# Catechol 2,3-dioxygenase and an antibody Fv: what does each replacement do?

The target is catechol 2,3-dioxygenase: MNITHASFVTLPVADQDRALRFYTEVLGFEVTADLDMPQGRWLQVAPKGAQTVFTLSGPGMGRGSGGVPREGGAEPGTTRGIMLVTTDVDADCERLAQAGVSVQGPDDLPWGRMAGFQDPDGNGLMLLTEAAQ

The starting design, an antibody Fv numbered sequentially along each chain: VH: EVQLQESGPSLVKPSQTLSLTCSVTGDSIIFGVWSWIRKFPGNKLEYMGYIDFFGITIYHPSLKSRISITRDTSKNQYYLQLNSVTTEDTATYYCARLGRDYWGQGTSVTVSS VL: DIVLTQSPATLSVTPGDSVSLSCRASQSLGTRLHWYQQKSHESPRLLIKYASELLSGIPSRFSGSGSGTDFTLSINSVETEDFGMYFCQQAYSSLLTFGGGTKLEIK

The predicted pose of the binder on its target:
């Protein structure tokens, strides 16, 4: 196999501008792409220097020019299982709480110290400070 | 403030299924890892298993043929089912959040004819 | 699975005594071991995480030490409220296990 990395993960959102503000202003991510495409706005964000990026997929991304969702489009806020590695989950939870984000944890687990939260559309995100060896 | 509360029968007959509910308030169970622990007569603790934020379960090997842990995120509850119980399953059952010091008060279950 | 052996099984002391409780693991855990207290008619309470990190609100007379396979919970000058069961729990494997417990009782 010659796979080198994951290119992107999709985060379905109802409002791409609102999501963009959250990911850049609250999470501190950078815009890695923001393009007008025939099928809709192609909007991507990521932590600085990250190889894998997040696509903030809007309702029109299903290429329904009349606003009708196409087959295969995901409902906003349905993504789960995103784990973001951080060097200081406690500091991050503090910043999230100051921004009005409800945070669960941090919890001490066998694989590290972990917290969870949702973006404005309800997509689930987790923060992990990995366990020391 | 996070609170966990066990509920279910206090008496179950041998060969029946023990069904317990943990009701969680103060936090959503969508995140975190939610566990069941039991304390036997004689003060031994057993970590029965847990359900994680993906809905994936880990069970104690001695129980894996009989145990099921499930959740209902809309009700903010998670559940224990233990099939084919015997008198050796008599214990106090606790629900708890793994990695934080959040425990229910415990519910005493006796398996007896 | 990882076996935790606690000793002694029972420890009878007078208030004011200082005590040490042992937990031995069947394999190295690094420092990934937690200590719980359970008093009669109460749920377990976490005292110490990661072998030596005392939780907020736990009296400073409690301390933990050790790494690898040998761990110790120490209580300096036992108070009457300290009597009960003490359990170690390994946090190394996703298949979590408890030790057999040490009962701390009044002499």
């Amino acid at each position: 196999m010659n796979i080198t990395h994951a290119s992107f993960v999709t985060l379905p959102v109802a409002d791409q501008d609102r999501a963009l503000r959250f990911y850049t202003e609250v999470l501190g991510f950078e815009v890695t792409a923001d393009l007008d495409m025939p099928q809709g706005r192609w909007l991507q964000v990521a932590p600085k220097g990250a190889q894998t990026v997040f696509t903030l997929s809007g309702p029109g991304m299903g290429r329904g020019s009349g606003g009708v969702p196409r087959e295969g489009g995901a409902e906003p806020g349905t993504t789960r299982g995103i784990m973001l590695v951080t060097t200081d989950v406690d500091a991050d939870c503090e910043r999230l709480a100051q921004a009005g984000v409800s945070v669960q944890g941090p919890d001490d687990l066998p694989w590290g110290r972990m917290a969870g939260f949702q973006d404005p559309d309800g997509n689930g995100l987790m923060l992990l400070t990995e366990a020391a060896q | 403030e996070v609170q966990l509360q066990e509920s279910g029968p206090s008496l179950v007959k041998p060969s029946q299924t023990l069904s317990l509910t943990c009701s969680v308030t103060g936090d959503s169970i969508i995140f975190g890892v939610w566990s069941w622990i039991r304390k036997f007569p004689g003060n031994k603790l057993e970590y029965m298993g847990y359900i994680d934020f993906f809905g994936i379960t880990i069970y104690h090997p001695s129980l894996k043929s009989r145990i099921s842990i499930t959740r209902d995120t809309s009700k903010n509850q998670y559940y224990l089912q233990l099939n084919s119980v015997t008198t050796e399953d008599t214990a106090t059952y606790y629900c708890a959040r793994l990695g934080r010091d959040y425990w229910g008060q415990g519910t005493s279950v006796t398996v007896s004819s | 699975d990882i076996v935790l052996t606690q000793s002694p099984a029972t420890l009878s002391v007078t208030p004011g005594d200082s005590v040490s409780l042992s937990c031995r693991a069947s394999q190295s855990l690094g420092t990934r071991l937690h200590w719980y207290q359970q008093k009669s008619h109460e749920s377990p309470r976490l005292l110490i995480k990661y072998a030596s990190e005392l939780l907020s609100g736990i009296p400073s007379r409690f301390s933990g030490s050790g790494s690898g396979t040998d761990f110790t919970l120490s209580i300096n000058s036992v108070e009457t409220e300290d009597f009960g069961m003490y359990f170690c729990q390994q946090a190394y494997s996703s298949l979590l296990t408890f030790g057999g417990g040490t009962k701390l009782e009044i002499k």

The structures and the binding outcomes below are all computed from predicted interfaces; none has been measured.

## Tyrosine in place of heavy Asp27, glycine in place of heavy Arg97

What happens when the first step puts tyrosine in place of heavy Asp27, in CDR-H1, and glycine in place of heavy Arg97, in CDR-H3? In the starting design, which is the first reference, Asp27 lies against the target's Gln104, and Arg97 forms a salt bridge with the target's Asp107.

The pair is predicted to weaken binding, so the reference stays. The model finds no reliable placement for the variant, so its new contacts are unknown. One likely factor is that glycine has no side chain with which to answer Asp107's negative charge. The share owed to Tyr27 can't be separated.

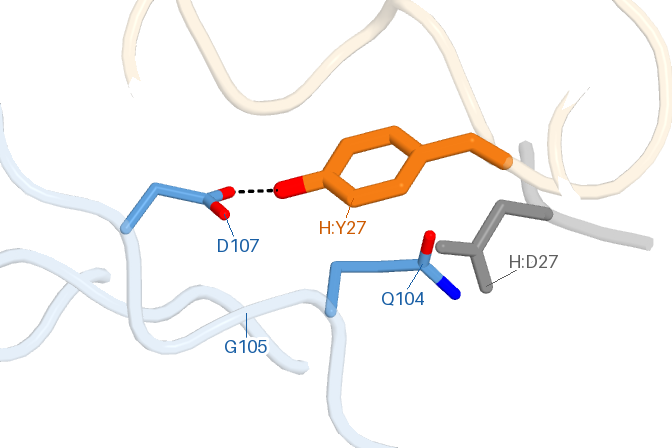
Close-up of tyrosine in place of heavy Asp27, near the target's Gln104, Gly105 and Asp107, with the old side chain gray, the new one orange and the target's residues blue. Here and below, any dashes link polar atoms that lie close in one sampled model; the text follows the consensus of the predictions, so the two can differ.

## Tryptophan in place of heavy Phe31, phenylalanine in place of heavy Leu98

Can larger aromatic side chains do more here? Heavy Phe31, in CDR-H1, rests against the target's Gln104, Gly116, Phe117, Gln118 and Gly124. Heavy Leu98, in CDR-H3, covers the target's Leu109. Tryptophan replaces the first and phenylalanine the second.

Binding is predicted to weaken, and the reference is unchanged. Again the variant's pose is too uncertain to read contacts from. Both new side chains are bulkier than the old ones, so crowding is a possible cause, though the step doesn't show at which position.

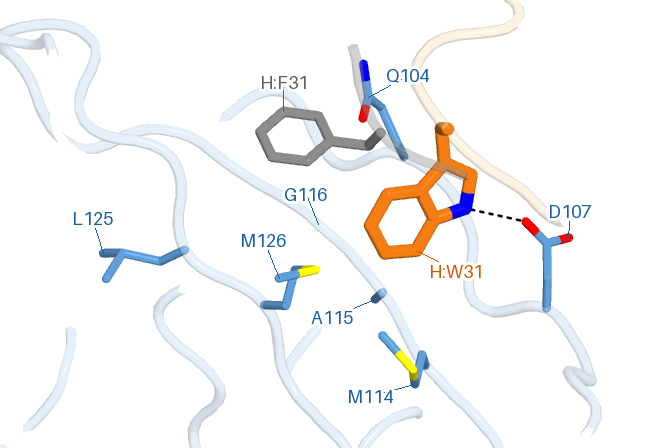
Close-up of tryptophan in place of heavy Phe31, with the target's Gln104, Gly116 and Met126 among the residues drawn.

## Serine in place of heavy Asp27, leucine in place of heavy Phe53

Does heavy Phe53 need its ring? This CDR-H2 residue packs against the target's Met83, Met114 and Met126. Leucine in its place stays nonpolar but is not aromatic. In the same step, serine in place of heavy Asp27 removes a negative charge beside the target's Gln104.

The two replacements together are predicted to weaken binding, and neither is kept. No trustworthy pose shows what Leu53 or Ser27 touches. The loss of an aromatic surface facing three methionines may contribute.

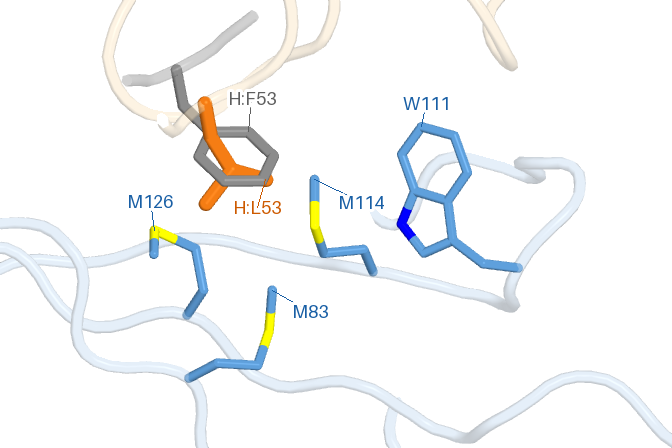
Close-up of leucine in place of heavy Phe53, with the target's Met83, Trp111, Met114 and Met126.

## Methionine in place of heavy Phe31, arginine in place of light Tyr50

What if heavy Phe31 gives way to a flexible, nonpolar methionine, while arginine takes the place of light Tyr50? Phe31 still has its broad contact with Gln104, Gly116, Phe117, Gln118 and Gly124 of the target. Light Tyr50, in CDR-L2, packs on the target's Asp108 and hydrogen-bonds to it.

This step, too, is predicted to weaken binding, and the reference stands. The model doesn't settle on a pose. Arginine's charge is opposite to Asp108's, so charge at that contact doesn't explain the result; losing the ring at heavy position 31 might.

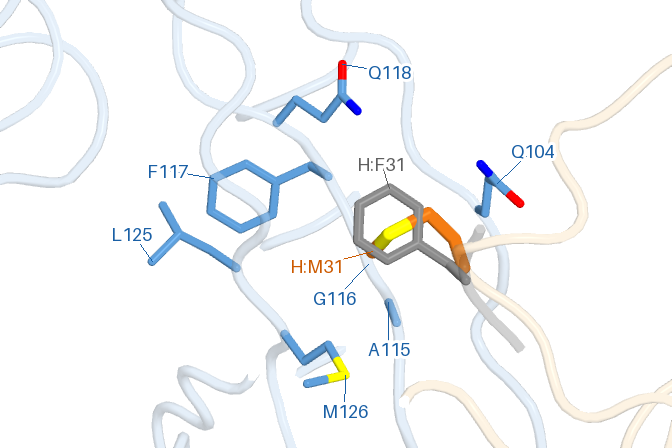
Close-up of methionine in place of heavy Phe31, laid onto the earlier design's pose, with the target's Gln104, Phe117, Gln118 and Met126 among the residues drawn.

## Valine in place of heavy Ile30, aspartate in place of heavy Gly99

##############################

** TASK REQUIREMENTS **
The response should hold exactly the lines starting at the line with "The target is" and ending at the line with "The predicted pose", and no other line of the material above.

** YOUR RESPONSE **
The target is catechol 2,3-dioxygenase: MNITHASFVTLPVADQDRALRFYTEVLGFEVTADLDMPQGRWLQVAPKGAQTVFTLSGPGMGRGSGGVPREGGAEPGTTRGIMLVTTDVDADCERLAQAGVSVQGPDDLPWGRMAGFQDPDGNGLMLLTEAAQ

The starting design, an antibody Fv numbered sequentially along each chain: VH: EVQLQESGPSLVKPSQTLSLTCSVTGDSIIFGVWSWIRKFPGNKLEYMGYIDFFGITIYHPSLKSRISITRDTSKNQYYLQLNSVTTEDTATYYCARLGRDYWGQGTSVTVSS VL: DIVLTQSPATLSVTPGDSVSLSCRASQSLGTRLHWYQQKSHESPRLLIKYASELLSGIPSRFSGSGSGTDFTLSINSVETEDFGMYFCQQAYSSLLTFGGGTKLEIK

The predicted pose of the binder on its target:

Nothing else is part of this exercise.